- Born: 10 January 1980 (age 46)
- Education: Bradfield College
- Alma mater: University of St Andrews
- Occupation: Journalist
- Known for: Deputy editor, The Spectator

= Freddy Gray =

Deputy editor of The Spectator

Freddy Gray (born 10 January 1980), is a British journalist, deputy editor of The Spectator and the primary editor of its US edition, Spectator World.

== Early life ==
Gray was educated at Bradfield College, an independent school in Berkshire, followed by the University of St Andrews.

== Career ==

Beginning his career at Mizz magazine, Gray later moved on to work at the Catholic Herald. Later, he worked as a literary editor for The American Conservative.

Gray was appointed as the deputy editor of The Spectator in 2014. He is the founding editor of the Spectators world edition and later spear-headed the introduction of its print edition.
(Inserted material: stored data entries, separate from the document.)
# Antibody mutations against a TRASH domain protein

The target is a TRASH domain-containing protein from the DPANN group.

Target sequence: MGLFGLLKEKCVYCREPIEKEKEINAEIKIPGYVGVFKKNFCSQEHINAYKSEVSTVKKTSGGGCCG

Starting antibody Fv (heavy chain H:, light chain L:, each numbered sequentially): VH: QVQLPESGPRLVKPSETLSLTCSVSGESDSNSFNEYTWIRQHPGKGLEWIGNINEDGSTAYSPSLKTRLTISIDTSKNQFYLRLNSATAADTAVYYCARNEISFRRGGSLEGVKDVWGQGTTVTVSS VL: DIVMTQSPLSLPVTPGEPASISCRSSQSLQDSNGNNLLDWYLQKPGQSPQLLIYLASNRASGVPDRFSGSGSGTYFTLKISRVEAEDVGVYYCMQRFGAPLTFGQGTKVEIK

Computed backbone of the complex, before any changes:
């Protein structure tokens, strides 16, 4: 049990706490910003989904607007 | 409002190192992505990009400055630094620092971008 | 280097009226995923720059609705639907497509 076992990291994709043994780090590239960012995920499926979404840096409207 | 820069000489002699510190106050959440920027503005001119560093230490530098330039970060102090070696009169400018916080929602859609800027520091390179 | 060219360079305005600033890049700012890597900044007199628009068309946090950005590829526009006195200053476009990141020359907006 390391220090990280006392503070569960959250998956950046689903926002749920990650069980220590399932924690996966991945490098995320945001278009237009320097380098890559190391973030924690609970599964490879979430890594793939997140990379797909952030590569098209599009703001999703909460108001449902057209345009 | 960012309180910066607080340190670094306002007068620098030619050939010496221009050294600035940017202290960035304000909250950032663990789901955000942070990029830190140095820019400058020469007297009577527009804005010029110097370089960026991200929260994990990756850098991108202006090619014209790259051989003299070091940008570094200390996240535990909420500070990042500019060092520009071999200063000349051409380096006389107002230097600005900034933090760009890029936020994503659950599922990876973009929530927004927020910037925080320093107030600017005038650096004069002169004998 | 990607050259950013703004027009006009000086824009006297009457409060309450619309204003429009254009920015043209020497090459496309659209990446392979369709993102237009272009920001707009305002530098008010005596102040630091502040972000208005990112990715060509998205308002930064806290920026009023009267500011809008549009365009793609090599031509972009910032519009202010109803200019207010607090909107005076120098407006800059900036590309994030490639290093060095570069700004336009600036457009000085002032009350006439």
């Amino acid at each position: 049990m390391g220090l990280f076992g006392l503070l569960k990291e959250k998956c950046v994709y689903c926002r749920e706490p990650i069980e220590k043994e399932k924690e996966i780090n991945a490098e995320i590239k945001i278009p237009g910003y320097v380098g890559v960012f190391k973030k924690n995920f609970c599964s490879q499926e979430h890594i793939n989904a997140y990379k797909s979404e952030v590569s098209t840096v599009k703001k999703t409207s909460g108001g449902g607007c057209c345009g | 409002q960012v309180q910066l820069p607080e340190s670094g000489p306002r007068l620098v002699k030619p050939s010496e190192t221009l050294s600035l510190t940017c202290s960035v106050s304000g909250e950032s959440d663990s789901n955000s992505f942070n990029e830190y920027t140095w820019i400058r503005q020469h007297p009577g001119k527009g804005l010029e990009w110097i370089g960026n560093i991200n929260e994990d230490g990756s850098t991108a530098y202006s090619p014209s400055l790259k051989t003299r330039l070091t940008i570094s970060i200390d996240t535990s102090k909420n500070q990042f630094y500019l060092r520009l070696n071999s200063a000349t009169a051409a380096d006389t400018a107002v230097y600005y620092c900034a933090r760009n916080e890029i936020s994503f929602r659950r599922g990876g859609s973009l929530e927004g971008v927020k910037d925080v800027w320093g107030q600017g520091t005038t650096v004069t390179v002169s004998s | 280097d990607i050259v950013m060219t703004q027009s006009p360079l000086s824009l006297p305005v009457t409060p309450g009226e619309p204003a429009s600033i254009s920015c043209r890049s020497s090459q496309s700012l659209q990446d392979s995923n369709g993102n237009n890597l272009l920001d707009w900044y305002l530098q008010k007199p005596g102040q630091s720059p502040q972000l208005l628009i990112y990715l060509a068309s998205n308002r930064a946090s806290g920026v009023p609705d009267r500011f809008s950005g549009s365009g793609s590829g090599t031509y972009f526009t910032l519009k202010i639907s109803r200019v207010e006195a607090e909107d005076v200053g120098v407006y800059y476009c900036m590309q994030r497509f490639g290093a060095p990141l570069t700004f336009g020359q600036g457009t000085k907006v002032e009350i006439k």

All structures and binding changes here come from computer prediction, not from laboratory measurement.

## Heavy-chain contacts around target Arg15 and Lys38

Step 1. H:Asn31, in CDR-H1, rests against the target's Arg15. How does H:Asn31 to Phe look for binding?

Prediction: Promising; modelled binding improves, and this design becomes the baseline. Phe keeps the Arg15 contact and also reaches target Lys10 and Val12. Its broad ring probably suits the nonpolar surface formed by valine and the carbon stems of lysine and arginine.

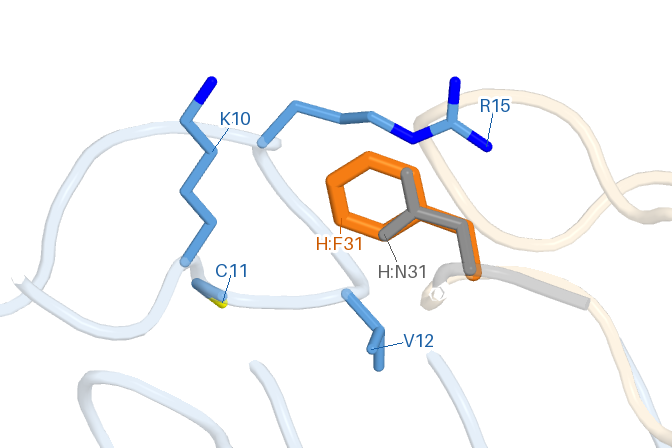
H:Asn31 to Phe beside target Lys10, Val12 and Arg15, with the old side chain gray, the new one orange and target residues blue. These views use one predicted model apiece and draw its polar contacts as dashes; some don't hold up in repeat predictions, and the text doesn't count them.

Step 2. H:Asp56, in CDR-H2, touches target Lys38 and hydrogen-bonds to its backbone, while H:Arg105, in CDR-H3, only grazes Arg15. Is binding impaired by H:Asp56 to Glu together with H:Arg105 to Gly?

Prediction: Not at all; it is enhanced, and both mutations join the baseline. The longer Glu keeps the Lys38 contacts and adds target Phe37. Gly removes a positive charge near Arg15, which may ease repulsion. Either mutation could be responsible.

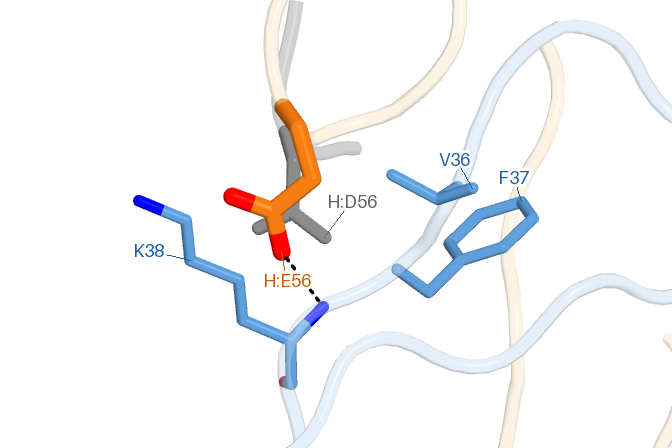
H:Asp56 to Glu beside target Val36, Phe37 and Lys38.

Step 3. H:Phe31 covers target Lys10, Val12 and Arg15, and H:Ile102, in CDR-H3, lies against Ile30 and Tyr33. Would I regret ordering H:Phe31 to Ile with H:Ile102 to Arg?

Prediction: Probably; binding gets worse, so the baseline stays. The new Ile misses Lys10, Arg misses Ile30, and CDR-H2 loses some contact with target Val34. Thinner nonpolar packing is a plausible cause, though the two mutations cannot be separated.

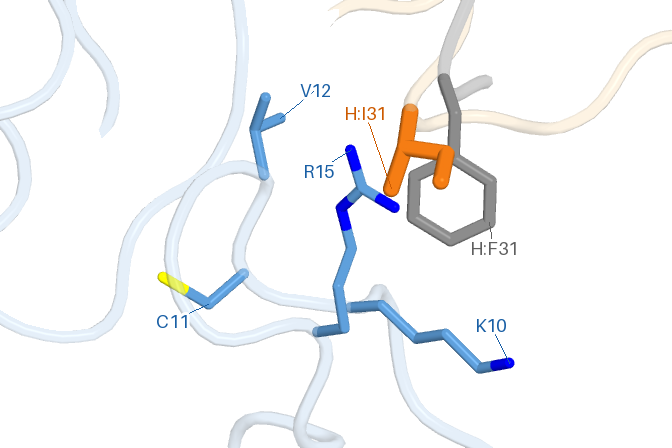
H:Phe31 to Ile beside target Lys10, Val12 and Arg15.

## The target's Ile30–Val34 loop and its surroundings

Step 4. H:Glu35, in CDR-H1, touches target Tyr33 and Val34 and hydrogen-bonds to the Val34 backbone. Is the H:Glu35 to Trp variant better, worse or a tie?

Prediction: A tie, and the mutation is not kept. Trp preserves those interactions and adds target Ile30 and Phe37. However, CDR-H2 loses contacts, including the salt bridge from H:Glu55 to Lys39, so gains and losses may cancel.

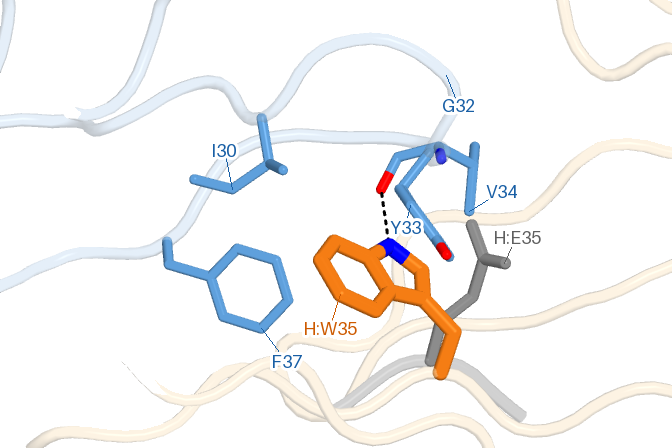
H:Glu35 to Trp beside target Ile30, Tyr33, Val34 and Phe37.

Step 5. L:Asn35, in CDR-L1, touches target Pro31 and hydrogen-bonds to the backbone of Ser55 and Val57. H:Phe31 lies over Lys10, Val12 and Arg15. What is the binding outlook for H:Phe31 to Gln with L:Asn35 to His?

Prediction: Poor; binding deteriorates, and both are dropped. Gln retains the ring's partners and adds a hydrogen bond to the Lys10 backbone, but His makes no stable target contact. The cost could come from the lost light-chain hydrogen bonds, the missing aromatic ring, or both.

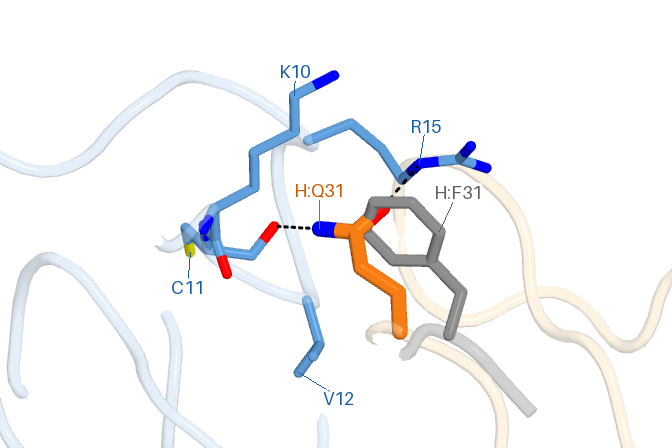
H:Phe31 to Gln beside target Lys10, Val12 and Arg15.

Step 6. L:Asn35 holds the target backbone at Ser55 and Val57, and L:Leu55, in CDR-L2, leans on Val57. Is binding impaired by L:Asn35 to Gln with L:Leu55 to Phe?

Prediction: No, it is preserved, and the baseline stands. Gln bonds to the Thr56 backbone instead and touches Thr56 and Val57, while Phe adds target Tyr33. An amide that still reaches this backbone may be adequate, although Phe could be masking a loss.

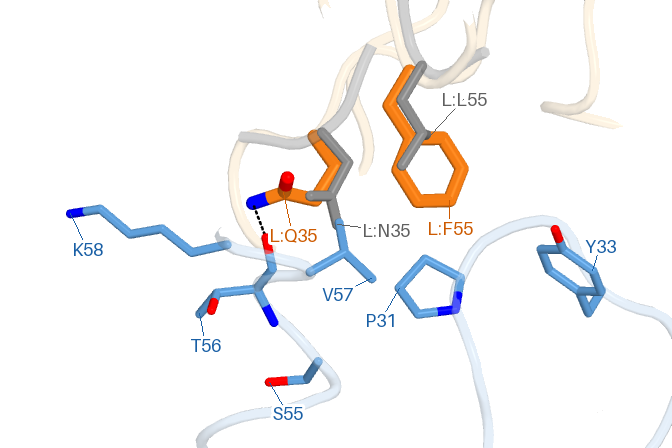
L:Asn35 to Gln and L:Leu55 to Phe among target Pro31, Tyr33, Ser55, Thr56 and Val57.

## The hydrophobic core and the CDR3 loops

He expressed a desire that it should not contain any strong bias concerning the presidency of Donald Trump and eschew any attempt to exert influence over the future of American conservatism.

Gray is the current host of the Spectators Americano podcast.

Gray was a prominent ally of fellow journalist Toby Young during the controversy leading up to Young's resignation from his post at the Office for Students.

== Political views ==

Gray has in the past described himself as a "free-speech enthusiast".